**** MATERIAL TO PROCESS ****

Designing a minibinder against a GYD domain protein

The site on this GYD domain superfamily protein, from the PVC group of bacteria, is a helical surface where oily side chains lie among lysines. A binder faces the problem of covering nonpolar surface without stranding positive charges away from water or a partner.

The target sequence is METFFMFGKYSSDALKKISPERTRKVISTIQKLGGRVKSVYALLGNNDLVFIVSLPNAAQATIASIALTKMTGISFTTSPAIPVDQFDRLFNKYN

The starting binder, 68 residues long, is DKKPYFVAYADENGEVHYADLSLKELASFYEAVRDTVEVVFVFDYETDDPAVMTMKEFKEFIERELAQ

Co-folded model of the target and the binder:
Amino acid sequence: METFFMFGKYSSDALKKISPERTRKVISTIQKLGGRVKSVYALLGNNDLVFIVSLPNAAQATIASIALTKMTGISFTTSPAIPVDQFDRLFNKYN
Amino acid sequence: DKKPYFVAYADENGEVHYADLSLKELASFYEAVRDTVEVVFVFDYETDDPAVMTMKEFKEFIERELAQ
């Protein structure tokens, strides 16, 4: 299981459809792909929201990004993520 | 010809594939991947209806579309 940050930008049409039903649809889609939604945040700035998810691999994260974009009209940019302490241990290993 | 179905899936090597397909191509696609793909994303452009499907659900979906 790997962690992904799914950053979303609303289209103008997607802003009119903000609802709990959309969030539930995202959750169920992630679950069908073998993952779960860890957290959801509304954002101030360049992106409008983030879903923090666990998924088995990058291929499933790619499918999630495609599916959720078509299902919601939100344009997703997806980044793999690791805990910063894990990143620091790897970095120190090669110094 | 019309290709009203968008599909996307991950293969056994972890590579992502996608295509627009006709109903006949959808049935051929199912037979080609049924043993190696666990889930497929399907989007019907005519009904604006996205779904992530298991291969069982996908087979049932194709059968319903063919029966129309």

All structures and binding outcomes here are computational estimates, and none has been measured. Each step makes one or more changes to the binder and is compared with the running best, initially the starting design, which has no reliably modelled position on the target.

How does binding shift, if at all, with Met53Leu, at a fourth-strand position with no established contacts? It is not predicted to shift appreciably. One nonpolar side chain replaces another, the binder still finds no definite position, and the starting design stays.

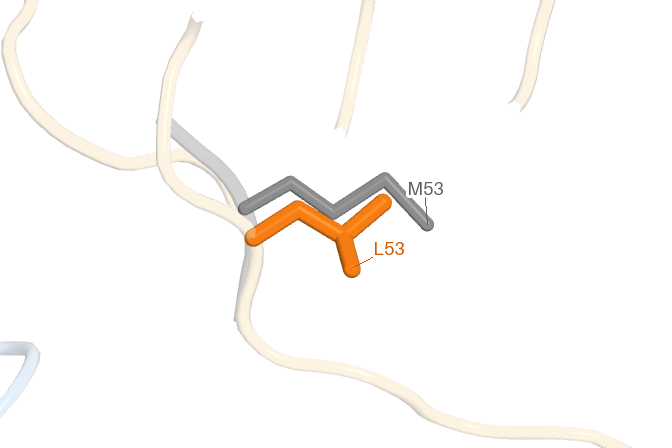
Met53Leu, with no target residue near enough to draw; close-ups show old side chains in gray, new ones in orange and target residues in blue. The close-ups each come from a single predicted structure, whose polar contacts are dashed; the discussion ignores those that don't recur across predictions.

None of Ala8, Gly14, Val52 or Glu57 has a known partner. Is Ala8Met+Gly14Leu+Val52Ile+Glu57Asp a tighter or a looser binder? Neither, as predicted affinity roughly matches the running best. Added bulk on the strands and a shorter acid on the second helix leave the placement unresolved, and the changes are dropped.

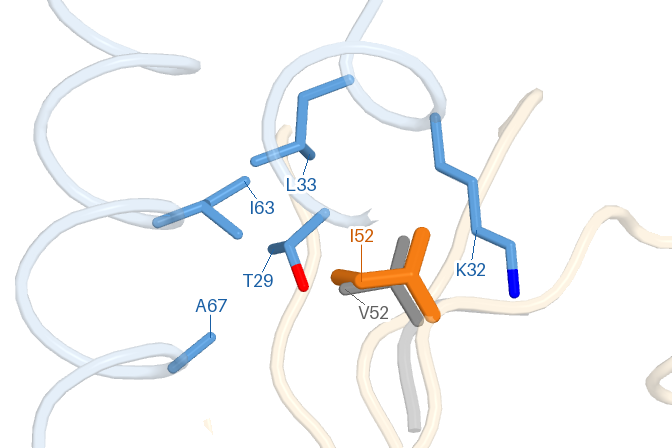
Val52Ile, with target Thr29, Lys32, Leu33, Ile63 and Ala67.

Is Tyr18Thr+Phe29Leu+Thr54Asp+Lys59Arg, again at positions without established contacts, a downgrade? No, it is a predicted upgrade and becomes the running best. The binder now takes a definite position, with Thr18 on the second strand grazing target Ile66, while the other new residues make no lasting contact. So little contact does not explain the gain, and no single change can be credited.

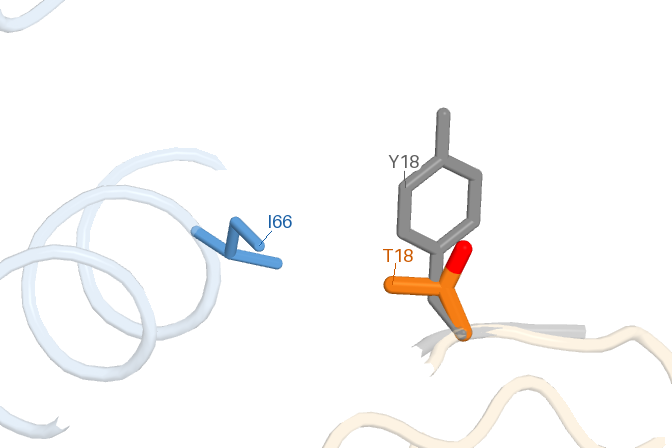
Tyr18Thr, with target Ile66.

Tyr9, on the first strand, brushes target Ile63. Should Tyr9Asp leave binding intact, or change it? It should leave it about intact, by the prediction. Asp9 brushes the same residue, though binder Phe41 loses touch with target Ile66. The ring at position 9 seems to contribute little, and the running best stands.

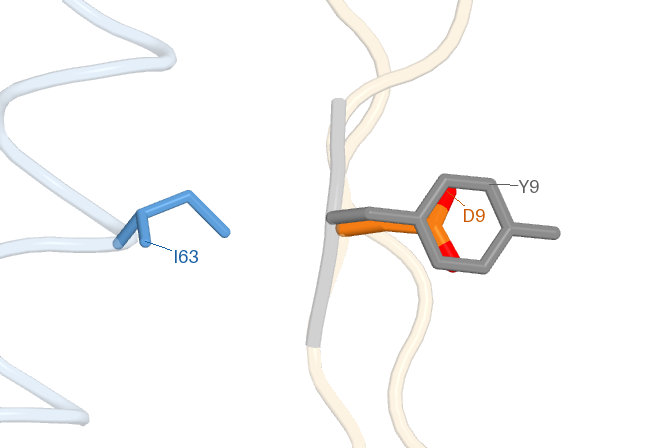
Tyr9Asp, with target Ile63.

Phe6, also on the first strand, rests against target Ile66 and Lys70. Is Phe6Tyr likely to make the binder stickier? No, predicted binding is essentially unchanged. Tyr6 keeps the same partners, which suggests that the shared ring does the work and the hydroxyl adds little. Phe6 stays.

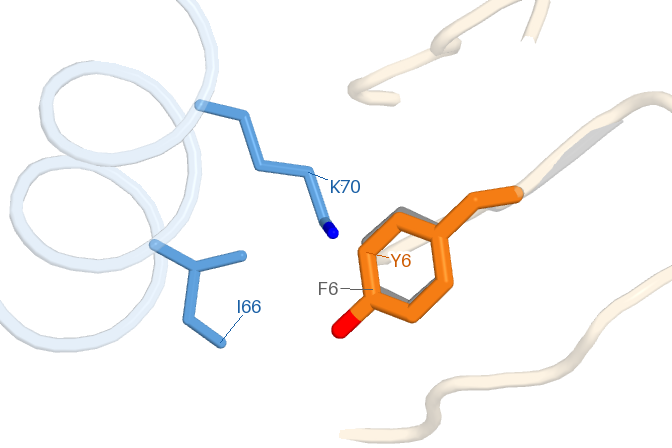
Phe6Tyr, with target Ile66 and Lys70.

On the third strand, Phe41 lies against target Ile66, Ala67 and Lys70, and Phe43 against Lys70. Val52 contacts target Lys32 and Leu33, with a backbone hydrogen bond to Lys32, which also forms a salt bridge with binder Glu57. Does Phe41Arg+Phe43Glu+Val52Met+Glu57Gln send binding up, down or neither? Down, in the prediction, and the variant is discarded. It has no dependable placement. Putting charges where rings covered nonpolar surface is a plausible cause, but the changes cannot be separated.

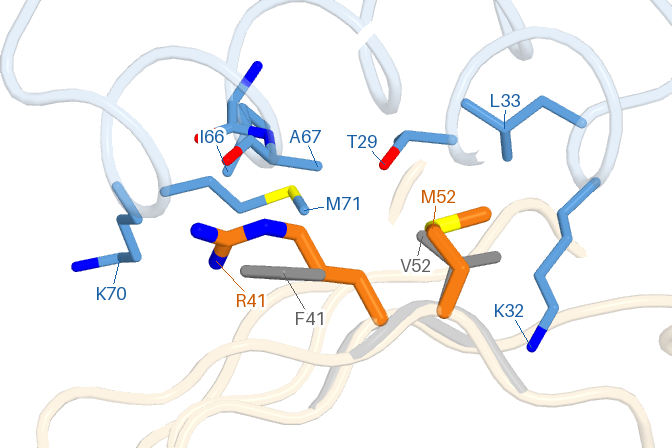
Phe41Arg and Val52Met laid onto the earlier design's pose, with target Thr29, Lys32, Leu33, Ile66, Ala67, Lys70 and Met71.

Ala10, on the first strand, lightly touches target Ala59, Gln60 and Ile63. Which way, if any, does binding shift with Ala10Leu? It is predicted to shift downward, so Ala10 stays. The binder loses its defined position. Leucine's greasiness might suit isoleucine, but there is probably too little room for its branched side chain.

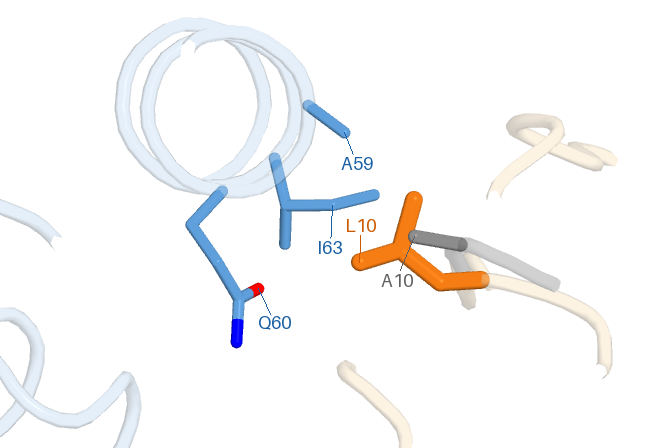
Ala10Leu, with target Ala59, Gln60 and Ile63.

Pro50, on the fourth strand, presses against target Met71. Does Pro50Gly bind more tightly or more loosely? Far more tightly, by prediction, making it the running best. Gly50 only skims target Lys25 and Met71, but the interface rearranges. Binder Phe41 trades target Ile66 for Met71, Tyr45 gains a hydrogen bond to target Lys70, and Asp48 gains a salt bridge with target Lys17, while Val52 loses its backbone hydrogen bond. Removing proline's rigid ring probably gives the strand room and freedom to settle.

****

* _WHAT IS EXPECTED_
Apart from the images, the entries above must be returned without alteration.

* _THE COMPLETED TASK_
Designing a minibinder against a GYD domain protein

The site on this GYD domain superfamily protein, from the PVC group of bacteria, is a helical surface where oily side chains lie among lysines. A binder faces the problem of covering nonpolar surface without stranding positive charges away from water or a partner.

The target sequence is METFFMFGKYSSDALKKISPERTRKVISTIQKLGGRVKSVYALLGNNDLVFIVSLPNAAQATIASIALTKMTGISFTTSPAIPVDQFDRLFNKYN

The starting binder, 68 residues long, is DKKPYFVAYADENGEVHYADLSLKELASFYEAVRDTVEVVFVFDYETDDPAVMTMKEFKEFIERELAQ

Co-folded model of the target and the binder:
Amino acid sequence: METFFMFGKYSSDALKKISPERTRKVISTIQKLGGRVKSVYALLGNNDLVFIVSLPNAAQATIASIALTKMTGISFTTSPAIPVDQFDRLFNKYN
Amino acid sequence: DKKPYFVAYADENGEVHYADLSLKELASFYEAVRDTVEVVFVFDYETDDPAVMTMKEFKEFIERELAQ
């Protein structure tokens, strides 16, 4: 299981459809792909929201990004993520 | 010809594939991947209806579309 940050930008049409039903649809889609939604945040700035998810691999994260974009009209940019302490241990290993 | 179905899936090597397909191509696609793909994303452009499907659900979906 790997962690992904799914950053979303609303289209103008997607802003009119903000609802709990959309969030539930995202959750169920992630679950069908073998993952779960860890957290959801509304954002101030360049992106409008983030879903923090666990998924088995990058291929499933790619499918999630495609599916959720078509299902919601939100344009997703997806980044793999690791805990910063894990990143620091790897970095120190090669110094 | 019309290709009203968008599909996307991950293969056994972890590579992502996608295509627009006709109903006949959808049935051929199912037979080609049924043993190696666990889930497929399907989007019907005519009904604006996205779904992530298991291969069982996908087979049932194709059968319903063919029966129309």

All structures and binding outcomes here are computational estimates, and none has been measured. Each step makes one or more changes to the binder and is compared with the running best, initially the starting design, which has no reliably modelled position on the target.

How does binding shift, if at all, with Met53Leu, at a fourth-strand position with no established contacts? It is not predicted to shift appreciably. One nonpolar side chain replaces another, the binder still finds no definite position, and the starting design stays.

Met53Leu, with no target residue near enough to draw; close-ups show old side chains in gray, new ones in orange and target residues in blue. The close-ups each come from a single predicted structure, whose polar contacts are dashed; the discussion ignores those that don't recur across predictions.

None of Ala8, Gly14, Val52 or Glu57 has a known partner. Is Ala8Met+Gly14Leu+Val52Ile+Glu57Asp a tighter or a looser binder? Neither, as predicted affinity roughly matches the running best. Added bulk on the strands and a shorter acid on the second helix leave the placement unresolved, and the changes are dropped.

Val52Ile, with target Thr29, Lys32, Leu33, Ile63 and Ala67.

Is Tyr18Thr+Phe29Leu+Thr54Asp+Lys59Arg, again at positions without established contacts, a downgrade? No, it is a predicted upgrade and becomes the running best. The binder now takes a definite position, with Thr18 on the second strand grazing target Ile66, while the other new residues make no lasting contact. So little contact does not explain the gain, and no single change can be credited.

Tyr18Thr, with target Ile66.

Tyr9, on the first strand, brushes target Ile63. Should Tyr9Asp leave binding intact, or change it? It should leave it about intact, by the prediction. Asp9 brushes the same residue, though binder Phe41 loses touch with target Ile66. The ring at position 9 seems to contribute little, and the running best stands.

Tyr9Asp, with target Ile63.

Phe6, also on the first strand, rests against target Ile66 and Lys70. Is Phe6Tyr likely to make the binder stickier? No, predicted binding is essentially unchanged. Tyr6 keeps the same partners, which suggests that the shared ring does the work and the hydroxyl adds little. Phe6 stays.

Phe6Tyr, with target Ile66 and Lys70.

On the third strand, Phe41 lies against target Ile66, Ala67 and Lys70, and Phe43 against Lys70. Val52 contacts target Lys32 and Leu33, with a backbone hydrogen bond to Lys32, which also forms a salt bridge with binder Glu57. Does Phe41Arg+Phe43Glu+Val52Met+Glu57Gln send binding up, down or neither? Down, in the prediction, and the variant is discarded. It has no dependable placement. Putting charges where rings covered nonpolar surface is a plausible cause, but the changes cannot be separated.

Phe41Arg and Val52Met laid onto the earlier design's pose, with target Thr29, Lys32, Leu33, Ile66, Ala67, Lys70 and Met71.

Ala10, on the first strand, lightly touches target Ala59, Gln60 and Ile63. Which way, if any, does binding shift with Ala10Leu? It is predicted to shift downward, so Ala10 stays. The binder loses its defined position. Leucine's greasiness might suit isoleucine, but there is probably too little room for its branched side chain.

Ala10Leu, with target Ala59, Gln60 and Ile63.

Pro50, on the fourth strand, presses against target Met71. Does Pro50Gly bind more tightly or more loosely? Far more tightly, by prediction, making it the running best. Gly50 only skims target Lys25 and Met71, but the interface rearranges. Binder Phe41 trades target Ile66 for Met71, Tyr45 gains a hydrogen bond to target Lys70, and Asp48 gains a salt bridge with target Lys17, while Val52 loses its backbone hydrogen bond. Removing proline's rigid ring probably gives the strand room and freedom to settle.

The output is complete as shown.